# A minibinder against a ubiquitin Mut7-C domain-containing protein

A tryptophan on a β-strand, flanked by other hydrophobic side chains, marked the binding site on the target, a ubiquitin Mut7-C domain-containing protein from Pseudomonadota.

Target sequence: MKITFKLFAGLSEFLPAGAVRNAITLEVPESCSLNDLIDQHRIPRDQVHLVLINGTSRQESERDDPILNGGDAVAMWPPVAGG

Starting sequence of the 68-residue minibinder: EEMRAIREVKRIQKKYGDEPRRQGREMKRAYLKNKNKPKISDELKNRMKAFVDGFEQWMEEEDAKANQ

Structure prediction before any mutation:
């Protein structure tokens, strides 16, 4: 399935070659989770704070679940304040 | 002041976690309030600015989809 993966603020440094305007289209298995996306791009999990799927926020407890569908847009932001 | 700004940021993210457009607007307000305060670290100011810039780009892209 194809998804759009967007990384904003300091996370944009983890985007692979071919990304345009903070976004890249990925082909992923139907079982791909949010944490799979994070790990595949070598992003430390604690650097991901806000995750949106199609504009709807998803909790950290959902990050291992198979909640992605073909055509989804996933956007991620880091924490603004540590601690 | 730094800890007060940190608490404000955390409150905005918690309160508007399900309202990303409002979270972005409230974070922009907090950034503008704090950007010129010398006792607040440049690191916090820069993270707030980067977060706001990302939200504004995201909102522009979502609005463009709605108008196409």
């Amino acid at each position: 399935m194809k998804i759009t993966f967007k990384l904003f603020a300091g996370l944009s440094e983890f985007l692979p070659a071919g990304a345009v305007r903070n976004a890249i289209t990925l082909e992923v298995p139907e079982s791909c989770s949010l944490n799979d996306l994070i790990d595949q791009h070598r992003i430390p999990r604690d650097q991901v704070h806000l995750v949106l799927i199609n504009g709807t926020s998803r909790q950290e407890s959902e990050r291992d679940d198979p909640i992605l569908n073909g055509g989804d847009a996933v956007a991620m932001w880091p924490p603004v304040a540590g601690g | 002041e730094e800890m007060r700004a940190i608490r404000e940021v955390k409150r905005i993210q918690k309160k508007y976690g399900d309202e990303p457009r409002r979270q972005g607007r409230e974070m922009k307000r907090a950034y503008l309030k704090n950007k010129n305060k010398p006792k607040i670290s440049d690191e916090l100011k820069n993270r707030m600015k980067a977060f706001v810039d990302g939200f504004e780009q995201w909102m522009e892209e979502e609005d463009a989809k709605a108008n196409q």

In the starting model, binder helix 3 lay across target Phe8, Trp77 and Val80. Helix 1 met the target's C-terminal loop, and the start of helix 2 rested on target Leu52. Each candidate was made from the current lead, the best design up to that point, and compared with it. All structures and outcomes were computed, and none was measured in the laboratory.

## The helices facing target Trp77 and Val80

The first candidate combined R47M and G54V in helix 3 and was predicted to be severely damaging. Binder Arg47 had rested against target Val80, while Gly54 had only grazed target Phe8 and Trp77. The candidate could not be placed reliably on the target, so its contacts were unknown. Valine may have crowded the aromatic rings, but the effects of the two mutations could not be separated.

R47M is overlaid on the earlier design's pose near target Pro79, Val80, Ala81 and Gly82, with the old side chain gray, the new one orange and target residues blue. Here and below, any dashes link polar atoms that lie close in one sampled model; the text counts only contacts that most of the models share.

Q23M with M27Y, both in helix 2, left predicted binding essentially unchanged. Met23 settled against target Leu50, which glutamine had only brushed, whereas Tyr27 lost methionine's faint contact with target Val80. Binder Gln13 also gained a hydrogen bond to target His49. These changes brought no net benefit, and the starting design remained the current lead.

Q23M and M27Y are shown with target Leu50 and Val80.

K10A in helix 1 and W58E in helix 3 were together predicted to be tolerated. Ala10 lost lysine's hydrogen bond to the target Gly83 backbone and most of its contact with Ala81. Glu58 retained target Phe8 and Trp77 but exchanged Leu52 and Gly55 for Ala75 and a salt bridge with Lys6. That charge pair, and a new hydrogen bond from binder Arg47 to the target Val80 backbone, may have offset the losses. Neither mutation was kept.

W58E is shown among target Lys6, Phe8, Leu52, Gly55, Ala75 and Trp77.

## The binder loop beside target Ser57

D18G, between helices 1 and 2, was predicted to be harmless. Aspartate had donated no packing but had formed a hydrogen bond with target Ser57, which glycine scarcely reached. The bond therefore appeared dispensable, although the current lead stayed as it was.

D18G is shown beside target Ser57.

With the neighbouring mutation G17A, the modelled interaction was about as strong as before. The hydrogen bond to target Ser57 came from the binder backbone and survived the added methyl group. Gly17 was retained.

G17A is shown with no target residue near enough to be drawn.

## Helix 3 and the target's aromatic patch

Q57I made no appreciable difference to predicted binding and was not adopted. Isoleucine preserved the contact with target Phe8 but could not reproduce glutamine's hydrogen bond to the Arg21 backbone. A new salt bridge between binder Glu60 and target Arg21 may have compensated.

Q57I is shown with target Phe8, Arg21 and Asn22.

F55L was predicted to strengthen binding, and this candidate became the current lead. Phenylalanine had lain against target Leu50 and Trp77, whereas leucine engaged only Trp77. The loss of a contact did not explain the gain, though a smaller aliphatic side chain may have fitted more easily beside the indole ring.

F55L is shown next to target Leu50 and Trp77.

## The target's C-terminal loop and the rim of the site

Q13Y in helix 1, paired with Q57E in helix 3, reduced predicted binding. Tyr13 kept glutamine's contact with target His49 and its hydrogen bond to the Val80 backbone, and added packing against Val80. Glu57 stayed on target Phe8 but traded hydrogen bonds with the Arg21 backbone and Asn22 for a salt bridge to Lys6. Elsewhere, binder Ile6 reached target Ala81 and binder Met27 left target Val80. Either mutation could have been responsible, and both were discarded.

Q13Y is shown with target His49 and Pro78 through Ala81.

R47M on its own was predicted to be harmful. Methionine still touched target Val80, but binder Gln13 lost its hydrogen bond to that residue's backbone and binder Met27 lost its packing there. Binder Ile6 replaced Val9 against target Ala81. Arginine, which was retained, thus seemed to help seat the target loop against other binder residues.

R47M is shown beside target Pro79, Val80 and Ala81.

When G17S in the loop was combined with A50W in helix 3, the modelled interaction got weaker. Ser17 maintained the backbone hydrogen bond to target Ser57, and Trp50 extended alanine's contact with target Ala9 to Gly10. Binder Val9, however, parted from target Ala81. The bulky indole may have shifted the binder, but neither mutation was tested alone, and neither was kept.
---+---
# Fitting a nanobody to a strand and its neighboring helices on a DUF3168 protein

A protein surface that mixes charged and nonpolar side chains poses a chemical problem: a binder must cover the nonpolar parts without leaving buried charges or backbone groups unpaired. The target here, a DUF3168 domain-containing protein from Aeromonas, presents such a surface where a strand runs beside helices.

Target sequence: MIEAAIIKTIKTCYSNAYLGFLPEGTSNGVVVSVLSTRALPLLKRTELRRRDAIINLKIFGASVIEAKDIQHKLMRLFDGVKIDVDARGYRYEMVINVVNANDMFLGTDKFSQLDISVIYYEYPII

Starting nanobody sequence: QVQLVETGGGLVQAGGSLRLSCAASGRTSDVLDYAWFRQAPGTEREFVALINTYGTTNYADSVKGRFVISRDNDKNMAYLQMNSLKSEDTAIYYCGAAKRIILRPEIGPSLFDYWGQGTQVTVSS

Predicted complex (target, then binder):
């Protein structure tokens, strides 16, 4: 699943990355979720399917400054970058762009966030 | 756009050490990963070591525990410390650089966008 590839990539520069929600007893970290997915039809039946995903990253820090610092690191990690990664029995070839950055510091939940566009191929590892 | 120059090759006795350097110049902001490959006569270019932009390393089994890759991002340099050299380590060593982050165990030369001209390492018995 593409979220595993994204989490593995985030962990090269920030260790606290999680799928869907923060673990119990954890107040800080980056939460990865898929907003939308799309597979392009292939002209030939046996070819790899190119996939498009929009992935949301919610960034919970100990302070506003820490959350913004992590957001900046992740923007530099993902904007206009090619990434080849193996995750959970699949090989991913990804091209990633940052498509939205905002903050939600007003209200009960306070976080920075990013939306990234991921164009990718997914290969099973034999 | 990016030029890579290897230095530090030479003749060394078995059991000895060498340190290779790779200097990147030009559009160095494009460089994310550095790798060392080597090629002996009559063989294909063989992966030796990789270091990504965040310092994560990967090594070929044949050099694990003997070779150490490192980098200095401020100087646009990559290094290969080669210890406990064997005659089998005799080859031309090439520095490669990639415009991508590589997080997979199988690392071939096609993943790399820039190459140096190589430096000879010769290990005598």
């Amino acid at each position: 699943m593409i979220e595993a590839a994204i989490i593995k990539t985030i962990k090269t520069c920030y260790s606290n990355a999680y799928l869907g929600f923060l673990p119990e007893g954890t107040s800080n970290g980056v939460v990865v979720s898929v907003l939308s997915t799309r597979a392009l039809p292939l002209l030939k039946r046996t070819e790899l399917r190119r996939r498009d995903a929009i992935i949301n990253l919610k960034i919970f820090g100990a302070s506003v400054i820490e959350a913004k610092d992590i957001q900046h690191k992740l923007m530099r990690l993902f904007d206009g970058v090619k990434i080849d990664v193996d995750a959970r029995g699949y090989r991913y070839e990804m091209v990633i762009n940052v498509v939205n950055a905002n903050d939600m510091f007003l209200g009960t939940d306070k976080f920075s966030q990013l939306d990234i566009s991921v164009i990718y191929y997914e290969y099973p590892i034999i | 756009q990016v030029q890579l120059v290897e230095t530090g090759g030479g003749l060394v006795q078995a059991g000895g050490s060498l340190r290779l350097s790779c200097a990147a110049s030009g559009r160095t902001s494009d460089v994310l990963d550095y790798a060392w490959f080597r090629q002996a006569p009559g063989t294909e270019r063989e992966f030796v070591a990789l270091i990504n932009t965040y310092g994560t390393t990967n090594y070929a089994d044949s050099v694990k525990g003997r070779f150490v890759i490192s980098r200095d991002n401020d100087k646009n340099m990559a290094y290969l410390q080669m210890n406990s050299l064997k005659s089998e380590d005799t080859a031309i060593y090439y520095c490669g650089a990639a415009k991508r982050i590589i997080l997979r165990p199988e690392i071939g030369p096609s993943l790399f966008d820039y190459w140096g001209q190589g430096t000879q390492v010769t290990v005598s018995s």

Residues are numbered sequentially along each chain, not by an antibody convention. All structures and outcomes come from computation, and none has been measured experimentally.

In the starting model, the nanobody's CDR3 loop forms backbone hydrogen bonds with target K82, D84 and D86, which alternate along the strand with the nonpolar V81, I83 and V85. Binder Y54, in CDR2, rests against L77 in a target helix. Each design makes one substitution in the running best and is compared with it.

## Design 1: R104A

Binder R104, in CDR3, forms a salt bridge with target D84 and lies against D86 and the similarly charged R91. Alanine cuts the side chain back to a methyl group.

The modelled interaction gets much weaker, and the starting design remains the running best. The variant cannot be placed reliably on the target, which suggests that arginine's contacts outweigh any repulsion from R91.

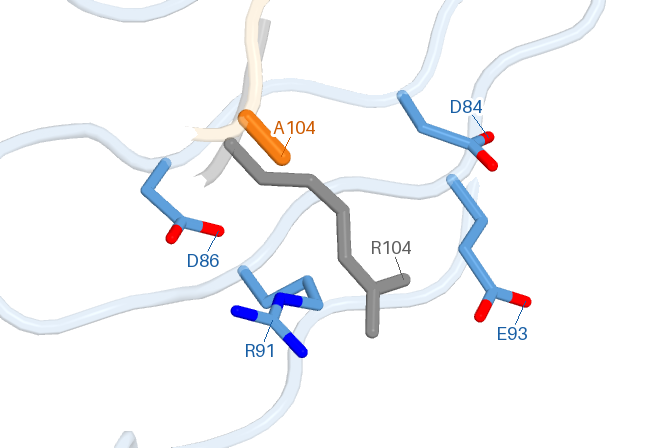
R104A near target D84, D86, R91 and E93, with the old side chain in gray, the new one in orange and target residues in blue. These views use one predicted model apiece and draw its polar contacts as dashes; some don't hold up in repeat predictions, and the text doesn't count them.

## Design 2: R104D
---+---
▶ [ASSIGNMENT] Could you repeat exactly the lines in the listing above from the one with "Structure prediction before" down to the one with "16, 4: 399935070659989770704070679940304040"? Include both of those lines.

▶ [ANSWER TO THE EXERCISE]
Structure prediction before any mutation:
């Protein structure tokens, strides 16, 4: 399935070659989770704070679940304040 | 002041976690309030600015989809 993966603020440094305007289209298995996306791009999990799927926020407890569908847009932001 | 700004940021993210457009607007307000305060670290100011810039780009892209 194809998804759009967007990384904003300091996370944009983890985007692979071919990304345009903070976004890249990925082909992923139907079982791909949010944490799979994070790990595949070598992003430390604690650097991901806000995750949106199609504009709807998803909790950290959902990050291992198979909640992605073909055509989804996933956007991620880091924490603004540590601690 | 730094800890007060940190608490404000955390409150905005918690309160508007399900309202990303409002979270972005409230974070922009907090950034503008704090950007010129010398006792607040440049690191916090820069993270707030980067977060706001990302939200504004995201909102522009979502609005463009709605108008196409």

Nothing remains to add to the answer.